What is required: Of the entries below, restate word for word only the section that runs from the line with "And here is" to the line with "Predicted starting complex, target", counting both ends.

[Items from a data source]
##############################
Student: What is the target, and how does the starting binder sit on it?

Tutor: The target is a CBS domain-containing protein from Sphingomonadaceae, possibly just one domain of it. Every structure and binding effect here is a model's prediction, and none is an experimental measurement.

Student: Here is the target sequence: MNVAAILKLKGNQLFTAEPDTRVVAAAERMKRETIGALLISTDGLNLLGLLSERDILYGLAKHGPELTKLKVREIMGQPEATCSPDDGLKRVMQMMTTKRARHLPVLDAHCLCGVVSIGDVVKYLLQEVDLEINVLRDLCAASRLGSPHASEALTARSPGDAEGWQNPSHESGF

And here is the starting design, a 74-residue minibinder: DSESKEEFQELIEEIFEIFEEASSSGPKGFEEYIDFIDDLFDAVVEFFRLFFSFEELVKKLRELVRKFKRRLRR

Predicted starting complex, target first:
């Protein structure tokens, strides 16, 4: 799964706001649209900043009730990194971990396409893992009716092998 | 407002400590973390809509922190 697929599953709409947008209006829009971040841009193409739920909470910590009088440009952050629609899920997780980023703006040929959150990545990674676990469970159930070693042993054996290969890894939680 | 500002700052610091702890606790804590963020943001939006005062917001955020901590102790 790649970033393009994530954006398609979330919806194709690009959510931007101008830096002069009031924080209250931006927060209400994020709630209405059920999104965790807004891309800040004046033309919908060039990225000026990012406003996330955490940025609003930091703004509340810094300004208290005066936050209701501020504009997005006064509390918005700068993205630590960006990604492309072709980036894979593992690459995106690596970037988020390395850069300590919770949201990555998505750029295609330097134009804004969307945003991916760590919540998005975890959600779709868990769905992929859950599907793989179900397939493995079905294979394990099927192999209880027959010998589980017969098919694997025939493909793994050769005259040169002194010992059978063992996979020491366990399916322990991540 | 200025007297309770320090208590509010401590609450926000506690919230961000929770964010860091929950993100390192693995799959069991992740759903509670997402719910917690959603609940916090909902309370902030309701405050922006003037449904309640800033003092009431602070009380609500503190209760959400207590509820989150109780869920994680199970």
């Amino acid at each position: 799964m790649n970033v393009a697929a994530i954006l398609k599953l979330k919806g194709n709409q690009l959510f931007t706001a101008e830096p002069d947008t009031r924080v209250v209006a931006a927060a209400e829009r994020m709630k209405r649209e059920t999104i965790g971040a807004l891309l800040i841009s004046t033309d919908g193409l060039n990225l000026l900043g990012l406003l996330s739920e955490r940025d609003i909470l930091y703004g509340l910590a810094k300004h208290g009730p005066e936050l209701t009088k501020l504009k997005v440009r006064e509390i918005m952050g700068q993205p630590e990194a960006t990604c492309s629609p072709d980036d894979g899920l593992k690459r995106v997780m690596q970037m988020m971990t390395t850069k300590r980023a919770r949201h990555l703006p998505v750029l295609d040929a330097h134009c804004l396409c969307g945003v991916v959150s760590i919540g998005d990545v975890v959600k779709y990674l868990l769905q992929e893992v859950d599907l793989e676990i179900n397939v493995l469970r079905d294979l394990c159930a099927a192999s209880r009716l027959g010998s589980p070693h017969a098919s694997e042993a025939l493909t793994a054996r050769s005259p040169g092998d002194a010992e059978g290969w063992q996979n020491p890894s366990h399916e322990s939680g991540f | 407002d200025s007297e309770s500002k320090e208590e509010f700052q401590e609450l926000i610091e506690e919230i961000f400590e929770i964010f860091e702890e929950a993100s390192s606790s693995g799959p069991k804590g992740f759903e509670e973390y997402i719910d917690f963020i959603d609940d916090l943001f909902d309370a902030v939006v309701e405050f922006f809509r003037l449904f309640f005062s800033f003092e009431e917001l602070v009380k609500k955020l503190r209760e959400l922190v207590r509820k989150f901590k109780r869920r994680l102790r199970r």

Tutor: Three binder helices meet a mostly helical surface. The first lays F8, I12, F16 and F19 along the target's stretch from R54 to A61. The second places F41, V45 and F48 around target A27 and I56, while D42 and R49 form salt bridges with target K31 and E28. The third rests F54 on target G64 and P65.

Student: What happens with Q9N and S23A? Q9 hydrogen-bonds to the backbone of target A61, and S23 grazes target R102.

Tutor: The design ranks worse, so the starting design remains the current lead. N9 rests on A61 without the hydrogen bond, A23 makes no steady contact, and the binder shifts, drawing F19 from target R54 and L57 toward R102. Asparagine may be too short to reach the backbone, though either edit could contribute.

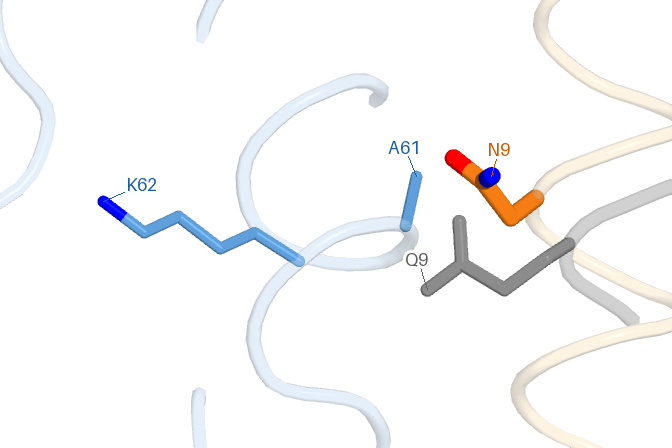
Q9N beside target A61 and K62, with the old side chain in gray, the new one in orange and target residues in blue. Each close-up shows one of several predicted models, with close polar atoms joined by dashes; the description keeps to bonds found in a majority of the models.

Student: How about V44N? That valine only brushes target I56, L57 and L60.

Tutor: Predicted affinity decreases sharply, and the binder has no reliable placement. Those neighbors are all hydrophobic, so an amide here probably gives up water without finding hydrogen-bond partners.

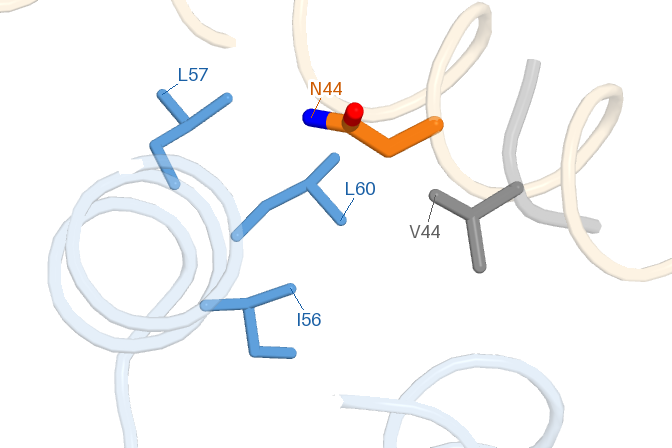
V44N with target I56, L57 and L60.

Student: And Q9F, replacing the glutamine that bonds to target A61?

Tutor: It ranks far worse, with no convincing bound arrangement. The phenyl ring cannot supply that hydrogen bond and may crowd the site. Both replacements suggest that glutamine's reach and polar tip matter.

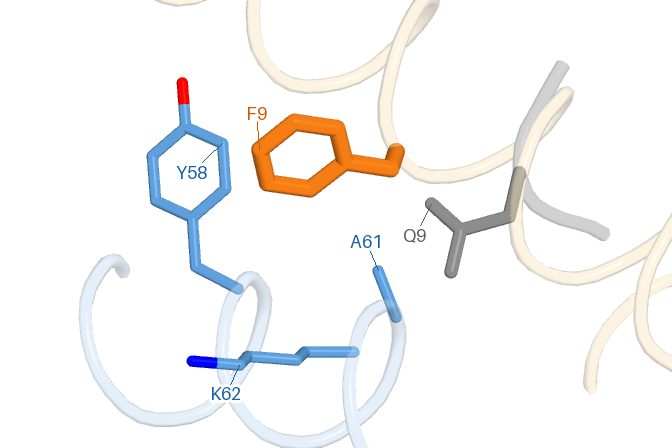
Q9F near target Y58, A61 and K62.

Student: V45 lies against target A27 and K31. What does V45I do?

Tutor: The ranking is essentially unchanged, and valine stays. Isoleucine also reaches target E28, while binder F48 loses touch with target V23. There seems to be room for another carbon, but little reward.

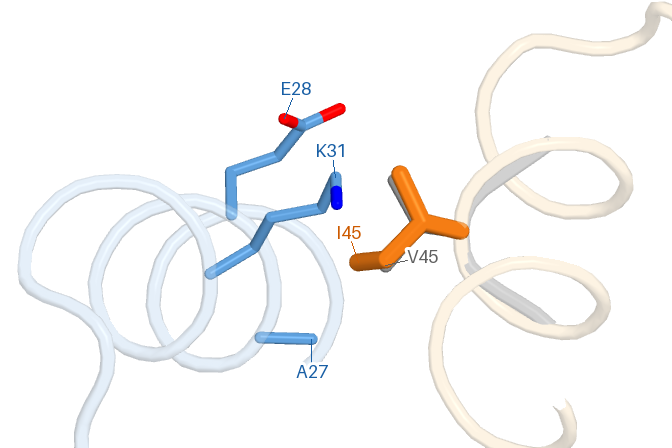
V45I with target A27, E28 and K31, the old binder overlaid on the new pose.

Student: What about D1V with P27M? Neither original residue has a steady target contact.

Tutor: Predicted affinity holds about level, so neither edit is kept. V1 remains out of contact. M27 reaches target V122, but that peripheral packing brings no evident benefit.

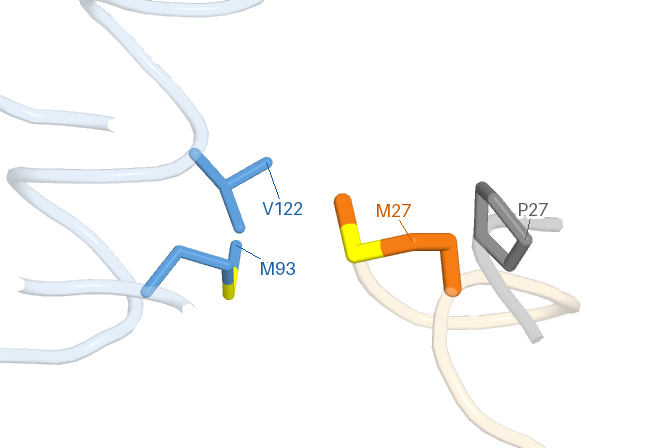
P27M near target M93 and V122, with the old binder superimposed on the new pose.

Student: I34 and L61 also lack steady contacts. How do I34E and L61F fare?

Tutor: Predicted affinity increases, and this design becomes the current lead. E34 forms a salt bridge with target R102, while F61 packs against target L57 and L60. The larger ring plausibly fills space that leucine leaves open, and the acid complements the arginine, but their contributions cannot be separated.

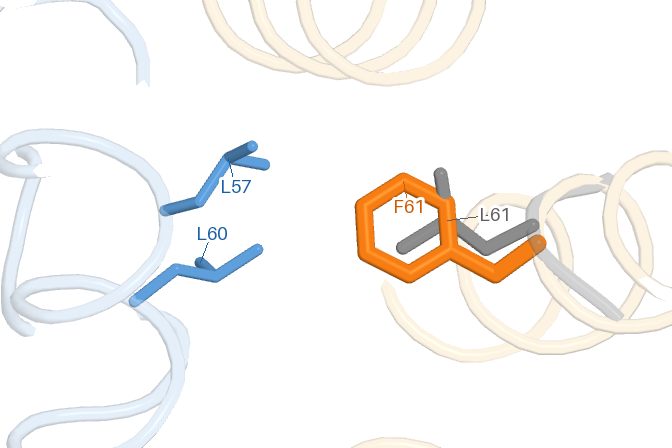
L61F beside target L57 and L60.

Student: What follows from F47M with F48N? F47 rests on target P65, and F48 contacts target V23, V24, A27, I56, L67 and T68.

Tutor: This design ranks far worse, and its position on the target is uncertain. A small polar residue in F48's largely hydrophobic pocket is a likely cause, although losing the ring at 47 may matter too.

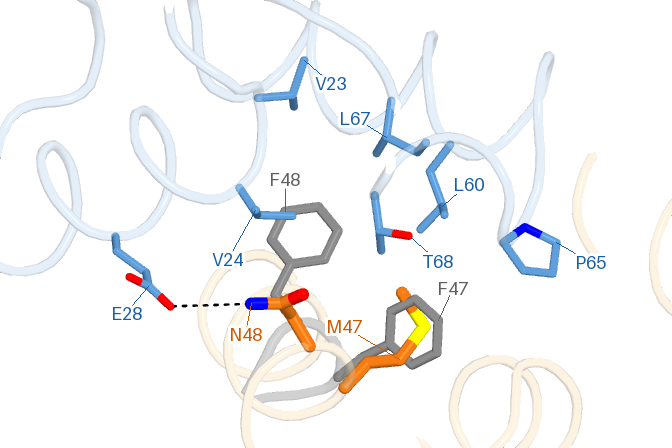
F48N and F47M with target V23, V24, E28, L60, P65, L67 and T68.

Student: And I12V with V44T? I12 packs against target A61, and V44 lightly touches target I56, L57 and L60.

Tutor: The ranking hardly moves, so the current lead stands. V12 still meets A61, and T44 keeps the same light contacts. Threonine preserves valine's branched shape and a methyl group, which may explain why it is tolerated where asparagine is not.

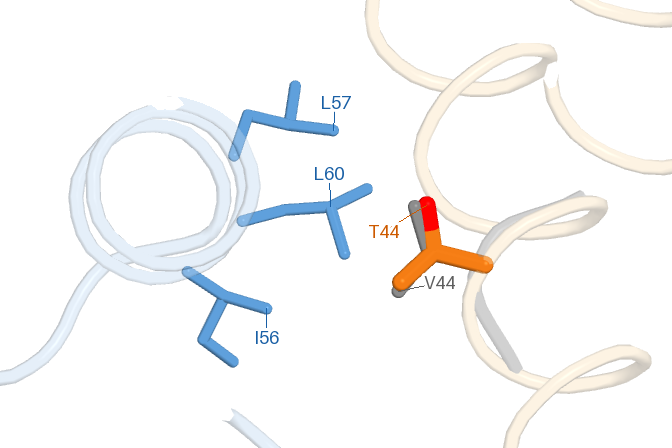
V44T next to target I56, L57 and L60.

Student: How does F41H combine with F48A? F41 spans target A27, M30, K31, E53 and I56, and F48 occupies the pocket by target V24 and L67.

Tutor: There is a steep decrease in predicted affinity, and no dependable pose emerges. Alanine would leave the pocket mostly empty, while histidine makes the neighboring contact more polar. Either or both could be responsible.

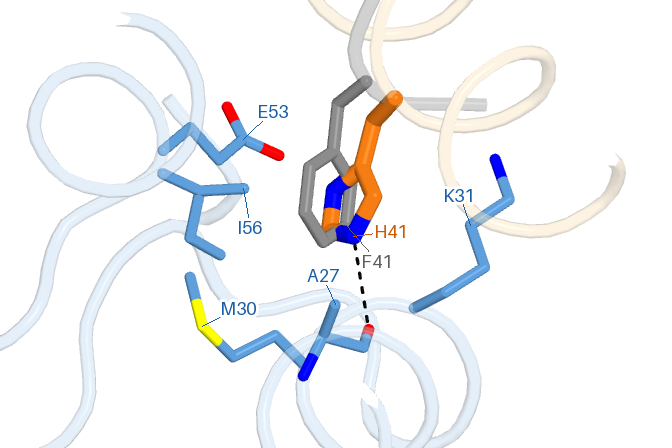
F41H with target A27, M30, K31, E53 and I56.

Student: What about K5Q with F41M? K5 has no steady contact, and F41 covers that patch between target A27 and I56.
##############################
Solution to this exercise:
And here is the starting design, a 74-residue minibinder: DSESKEEFQELIEEIFEIFEEASSSGPKGFEEYIDFIDDLFDAVVEFFRLFFSFEELVKKLRELVRKFKRRLRR

Predicted starting complex, target first:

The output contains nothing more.